- Born: 1993 (age 32–33) Maryland
- Education: Northwestern University
- Occupation: Entrepreneur

= Audrey Cheng =

Taiwanese-American entrepreneur

Audrey Cheng (born 1993) is an American entrepreneur. She founded the Moringa School, which provides training in computer science to students from Kenya and Rwanda.

== Early life and education ==
Audrey Cheng was born and raised in Maryland in 1993 to Taiwanese first generation immigrants. Following high school, she went to college at Northwestern University located in Chicago where she received her degree in journalism and global health. While still in college she began working as a journalist writing about various startups in Chicago. Cheng received her degree from Northwestern University in 2015.

== Career ==
A year later, 2014, she realized she wanted to change the trajectory of her path and make her own difference in the world. Leading her to begin working for a venture capitalist company called Savannah Fund based in Kenya. Cheng soon discovered from the International Labour Organization that a big chunk of college graduates are unemployed and that only 1% of computer science majors find jobs in their field because a lot of programs they learn in school do not accurately prepare them for the fast changing technological world. Audrey also realized companies in Kenya were having a hard time finding people with the right skills to fill positions.

=== Moringa School ===
Cheng founded the Moringa School located in Nairobi, Kenya. She created a learning accelerator, a program where she would teach recent IT graduates the basic technological skills like coding needed to obtain a job in that industry. The basis of the program is to equip students with the right skills needed for companies to hire them. Not only does this program benefit the students but it also helps various companies in Kenya progress vastly because they now have the right people with the right skills to advance their companies. 95% of the school's graduates have received jobs at formidable companies not just in Kenya but throughout Africa and the world. The program has allowed students to not only receive their first job but also double their salary within a month by supplying them skills needed to succeed. Throughout her seven years leading the school, she developed and guided a team of over 100 people to train over 4000 students in both Kenya and Rwanda. Cheng has expanded her learning accelerator program to places like Hong Kong, Pakistan, Ghana, Nigeria and South Africa.

== Achievements ==
In 2016, Cheng was featured in Forbes 30 under 30 for her social innovation of creating the learner accelerator and the Moringa School. Some of the other achievements she received for her innovation is being featured in Cartier's Women's initiative, in 2016 the World Economic Forum recognized her as one of the top five women innovators in Africa, and in 2018 the company itself was recognized as one of the most innovative companies in Africa. The Moringa School continues to operate and has set a goal by 2030 to train over 200,000 students with the skills needed to advance themselves in the technological sphere.

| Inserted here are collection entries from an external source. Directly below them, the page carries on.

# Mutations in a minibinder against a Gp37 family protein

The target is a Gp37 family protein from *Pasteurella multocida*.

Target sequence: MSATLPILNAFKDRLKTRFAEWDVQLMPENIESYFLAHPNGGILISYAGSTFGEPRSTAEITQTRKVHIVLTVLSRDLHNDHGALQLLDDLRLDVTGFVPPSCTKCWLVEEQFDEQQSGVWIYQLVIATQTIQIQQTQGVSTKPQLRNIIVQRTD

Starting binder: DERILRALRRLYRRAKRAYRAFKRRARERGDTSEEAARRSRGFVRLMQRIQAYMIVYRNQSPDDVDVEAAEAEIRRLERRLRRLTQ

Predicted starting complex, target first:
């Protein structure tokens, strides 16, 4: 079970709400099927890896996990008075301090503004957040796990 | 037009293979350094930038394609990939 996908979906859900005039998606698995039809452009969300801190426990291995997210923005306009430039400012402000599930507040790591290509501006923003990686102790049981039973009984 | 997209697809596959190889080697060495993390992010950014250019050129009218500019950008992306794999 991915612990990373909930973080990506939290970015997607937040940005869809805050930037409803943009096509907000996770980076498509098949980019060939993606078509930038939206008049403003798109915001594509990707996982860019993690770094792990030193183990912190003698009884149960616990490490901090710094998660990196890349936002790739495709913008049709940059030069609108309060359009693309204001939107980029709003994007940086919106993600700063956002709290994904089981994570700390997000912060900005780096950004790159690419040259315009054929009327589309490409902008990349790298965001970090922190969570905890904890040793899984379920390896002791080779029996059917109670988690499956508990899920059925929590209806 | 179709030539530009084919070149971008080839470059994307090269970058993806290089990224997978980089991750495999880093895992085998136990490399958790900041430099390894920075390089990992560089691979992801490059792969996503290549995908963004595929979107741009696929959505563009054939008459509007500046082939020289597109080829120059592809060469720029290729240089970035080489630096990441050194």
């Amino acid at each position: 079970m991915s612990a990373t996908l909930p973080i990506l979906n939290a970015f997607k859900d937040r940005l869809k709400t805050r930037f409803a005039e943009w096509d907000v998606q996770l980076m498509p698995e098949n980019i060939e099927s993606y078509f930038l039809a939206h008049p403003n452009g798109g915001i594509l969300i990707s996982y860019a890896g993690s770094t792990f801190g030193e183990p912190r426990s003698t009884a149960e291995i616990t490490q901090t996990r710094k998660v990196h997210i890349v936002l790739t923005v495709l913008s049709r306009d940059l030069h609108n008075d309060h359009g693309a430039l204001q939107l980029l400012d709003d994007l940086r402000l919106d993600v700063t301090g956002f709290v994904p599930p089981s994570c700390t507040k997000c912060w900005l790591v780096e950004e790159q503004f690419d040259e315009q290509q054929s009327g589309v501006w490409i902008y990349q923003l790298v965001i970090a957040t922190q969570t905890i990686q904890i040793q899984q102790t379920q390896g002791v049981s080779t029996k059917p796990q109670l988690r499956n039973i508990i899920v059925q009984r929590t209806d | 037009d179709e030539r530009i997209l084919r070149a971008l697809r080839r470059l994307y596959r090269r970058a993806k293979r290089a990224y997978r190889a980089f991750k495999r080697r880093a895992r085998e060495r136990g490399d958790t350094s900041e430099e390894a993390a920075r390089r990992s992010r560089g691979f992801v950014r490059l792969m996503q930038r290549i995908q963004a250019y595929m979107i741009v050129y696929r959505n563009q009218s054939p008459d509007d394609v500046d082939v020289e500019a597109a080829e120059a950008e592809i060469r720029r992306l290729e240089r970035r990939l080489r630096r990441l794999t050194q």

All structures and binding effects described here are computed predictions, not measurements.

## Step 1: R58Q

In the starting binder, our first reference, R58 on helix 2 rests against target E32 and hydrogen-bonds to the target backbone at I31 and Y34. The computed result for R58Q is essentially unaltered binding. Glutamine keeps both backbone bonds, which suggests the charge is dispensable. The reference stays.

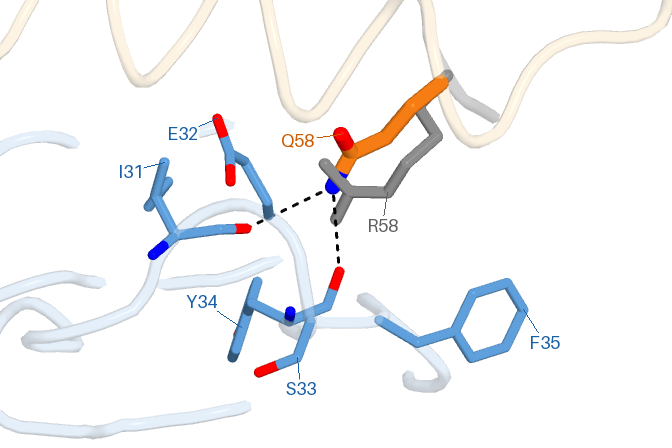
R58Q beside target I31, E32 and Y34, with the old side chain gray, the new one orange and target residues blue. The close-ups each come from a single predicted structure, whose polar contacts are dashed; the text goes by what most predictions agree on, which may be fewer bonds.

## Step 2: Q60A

In March 2021, Cheng stepped down as CEO but still operates on the board of directors for the school where she will continue to advance educational programs all over Africa. She is currently a member of I&P's Education to Employment Fund where they are working to create and fund a three year program to advance educational institutions and companies to help provide students with the right skills to launch their careers and become successful focusing in Côte d'Ivoire, Ghana and Senegal.